UK teen convicted of museum attack plot

UK teen convicted of museum attack plot

LONDON - The Associated Press
UK teen convicted of museum attack plot

A London teenager was convicted on June 4 of plotting an attack on the British Museum after failing in her ambition of becoming a jihadi bride in Syria.

A jury at the Central Criminal Court found 18-year-old Safaa Boular guilty of preparing acts of terrorism. Her mother and sister admitted helping her, making the case

Britain’s first involving an all-female cell of Islamic State of Iraq and the Levant (ISIL)-inspired plotters.

Prosecutors said Boular plotted a grenade and gun attack in messages exchanged with an older ISIL fighter in Syria. She hoped to marry him, but he was killed in 2017.

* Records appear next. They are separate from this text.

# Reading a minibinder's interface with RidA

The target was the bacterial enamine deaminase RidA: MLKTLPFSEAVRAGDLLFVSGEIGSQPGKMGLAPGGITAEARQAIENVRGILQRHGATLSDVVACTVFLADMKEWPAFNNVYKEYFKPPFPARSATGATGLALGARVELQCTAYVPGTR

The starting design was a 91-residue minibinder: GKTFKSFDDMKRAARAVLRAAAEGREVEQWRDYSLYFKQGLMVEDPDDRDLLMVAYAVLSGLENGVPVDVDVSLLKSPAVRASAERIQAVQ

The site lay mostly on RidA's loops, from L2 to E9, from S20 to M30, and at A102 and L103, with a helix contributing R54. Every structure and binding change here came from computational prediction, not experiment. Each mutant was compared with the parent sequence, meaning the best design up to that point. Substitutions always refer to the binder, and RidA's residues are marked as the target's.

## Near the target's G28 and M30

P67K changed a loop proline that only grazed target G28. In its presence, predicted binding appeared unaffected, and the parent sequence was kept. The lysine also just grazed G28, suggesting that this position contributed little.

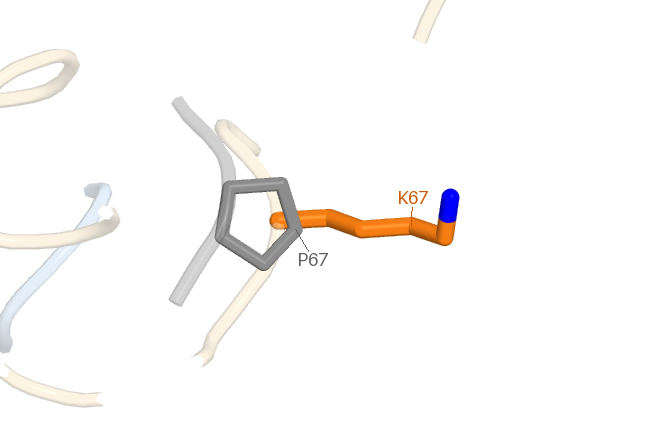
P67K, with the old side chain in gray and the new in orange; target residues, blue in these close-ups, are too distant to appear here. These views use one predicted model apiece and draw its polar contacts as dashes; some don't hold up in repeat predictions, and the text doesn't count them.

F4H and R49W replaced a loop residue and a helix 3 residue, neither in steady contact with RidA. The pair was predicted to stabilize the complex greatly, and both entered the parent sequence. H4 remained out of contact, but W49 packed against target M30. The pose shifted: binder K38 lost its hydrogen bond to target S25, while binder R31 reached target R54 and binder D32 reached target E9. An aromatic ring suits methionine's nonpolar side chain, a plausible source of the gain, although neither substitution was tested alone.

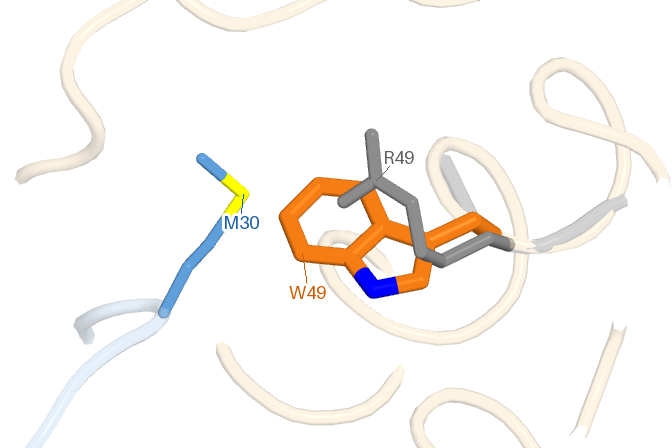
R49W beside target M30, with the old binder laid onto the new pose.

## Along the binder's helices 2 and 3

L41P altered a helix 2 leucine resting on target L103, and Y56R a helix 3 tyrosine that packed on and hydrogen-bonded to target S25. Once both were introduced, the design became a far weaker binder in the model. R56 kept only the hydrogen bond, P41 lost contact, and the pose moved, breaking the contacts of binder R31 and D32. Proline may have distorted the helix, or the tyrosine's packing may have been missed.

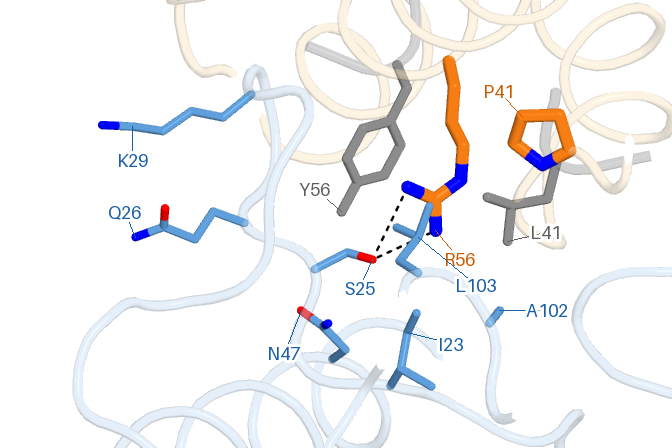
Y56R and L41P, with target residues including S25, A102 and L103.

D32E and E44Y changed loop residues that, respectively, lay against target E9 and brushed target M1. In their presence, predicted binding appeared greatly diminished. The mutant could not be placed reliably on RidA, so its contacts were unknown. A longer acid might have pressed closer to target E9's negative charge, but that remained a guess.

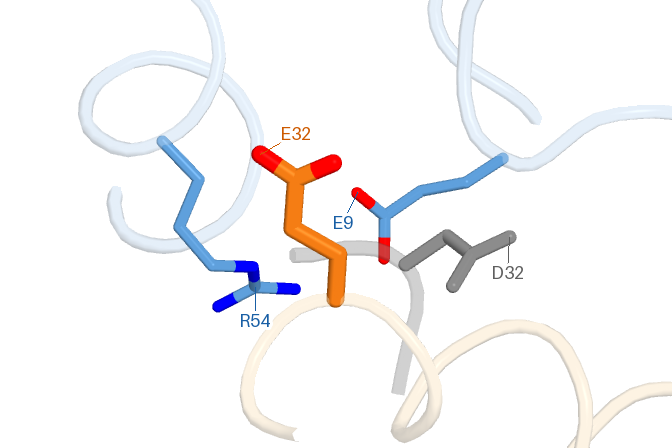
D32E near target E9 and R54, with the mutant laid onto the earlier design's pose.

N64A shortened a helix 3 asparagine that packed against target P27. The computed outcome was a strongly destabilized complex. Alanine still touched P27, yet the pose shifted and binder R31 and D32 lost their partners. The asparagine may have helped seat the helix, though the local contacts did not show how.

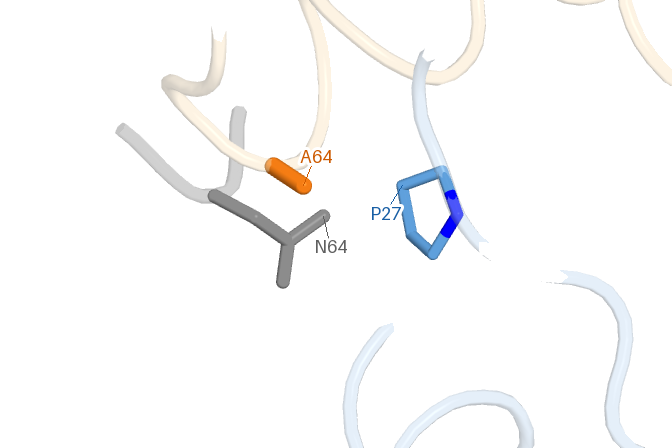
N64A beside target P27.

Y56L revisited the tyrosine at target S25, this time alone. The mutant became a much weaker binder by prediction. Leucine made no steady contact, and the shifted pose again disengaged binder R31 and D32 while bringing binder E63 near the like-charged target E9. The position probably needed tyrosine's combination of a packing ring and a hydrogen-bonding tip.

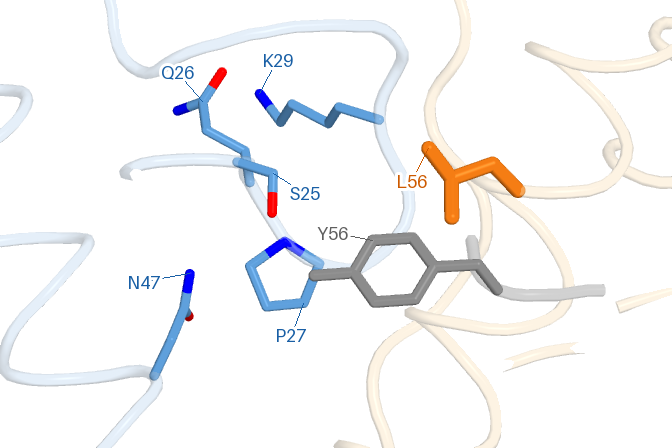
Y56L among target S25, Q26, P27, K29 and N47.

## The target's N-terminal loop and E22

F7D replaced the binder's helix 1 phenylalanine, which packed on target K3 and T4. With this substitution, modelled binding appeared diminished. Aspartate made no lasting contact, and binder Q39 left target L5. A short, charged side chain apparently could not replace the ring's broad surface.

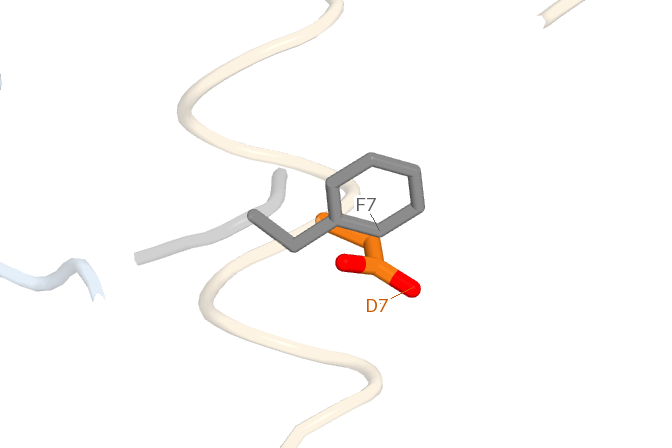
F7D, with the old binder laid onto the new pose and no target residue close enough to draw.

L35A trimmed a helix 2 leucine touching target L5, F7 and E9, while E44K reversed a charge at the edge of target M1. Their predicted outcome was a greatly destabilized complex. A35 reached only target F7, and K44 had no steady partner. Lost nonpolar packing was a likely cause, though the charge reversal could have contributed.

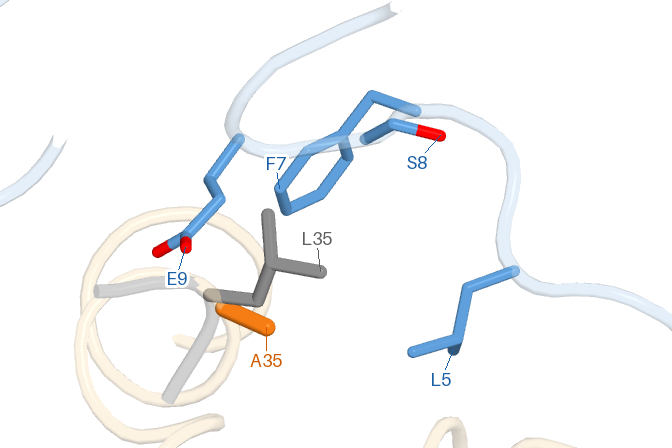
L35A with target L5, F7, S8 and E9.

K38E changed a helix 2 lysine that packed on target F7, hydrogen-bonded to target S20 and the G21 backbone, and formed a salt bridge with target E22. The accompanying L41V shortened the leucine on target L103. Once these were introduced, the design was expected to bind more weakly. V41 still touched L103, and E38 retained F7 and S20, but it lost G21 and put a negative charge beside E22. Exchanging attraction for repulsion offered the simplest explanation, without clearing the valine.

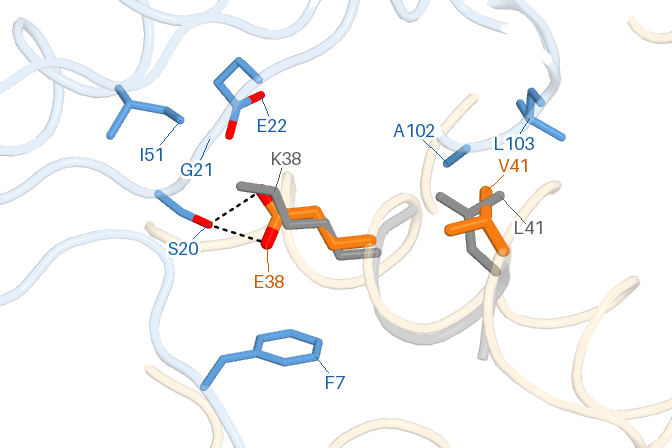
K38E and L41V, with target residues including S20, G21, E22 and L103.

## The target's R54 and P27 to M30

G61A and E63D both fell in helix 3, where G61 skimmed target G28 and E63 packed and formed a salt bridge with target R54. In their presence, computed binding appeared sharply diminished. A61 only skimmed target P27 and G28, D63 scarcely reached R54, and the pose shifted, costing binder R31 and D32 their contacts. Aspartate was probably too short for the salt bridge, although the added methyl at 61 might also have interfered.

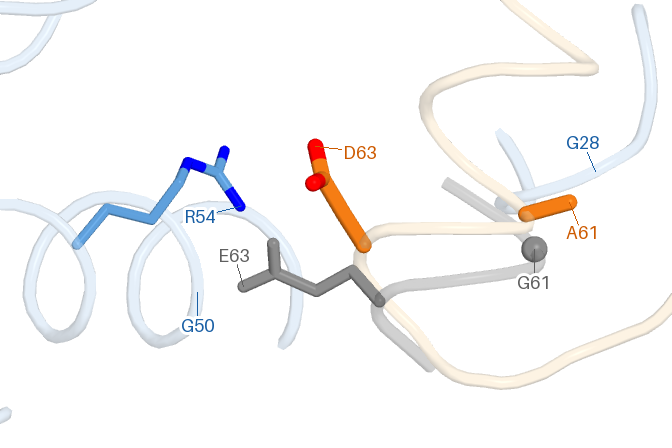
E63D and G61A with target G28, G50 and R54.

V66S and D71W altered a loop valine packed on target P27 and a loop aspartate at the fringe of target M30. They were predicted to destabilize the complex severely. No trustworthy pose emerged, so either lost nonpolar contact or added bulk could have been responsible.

After Boular was arrested in April 2017 for trying to travel to Syria, she worked to enlist her older sister

Rizlaine to carry out an attack. In phone calls with her sister and mother from prison, she used code words that referred to an attack as an “Alice In Wonderland”-themed tea party.

Rizlaine Boular, 22, said she knew “a few recipes for some amazing cakes” for a “proper like English tea party kind of thing.”

Prosecutors said Rizlaine Boular bought knives and a knapsack and carried out reconnaissance of London landmarks with the sisters’ mother, Mina Dich.

She and her mother pleaded guilty to terrorism offenses. All three will be sentenced later.

“This involved a family with murderous intent, the first all-female terrorist plot in the U.K. connected to [ISIL],”Metropolitan Police counterterrorism chief Dean Haydon said.

“As a family unit, they are pretty dysfunctional,” Haydon added.

The British Museum houses important artifacts and art works acquired during the heyday of the British Empire, including the Rosetta Stone and sculptures from the Parthenon in Athens.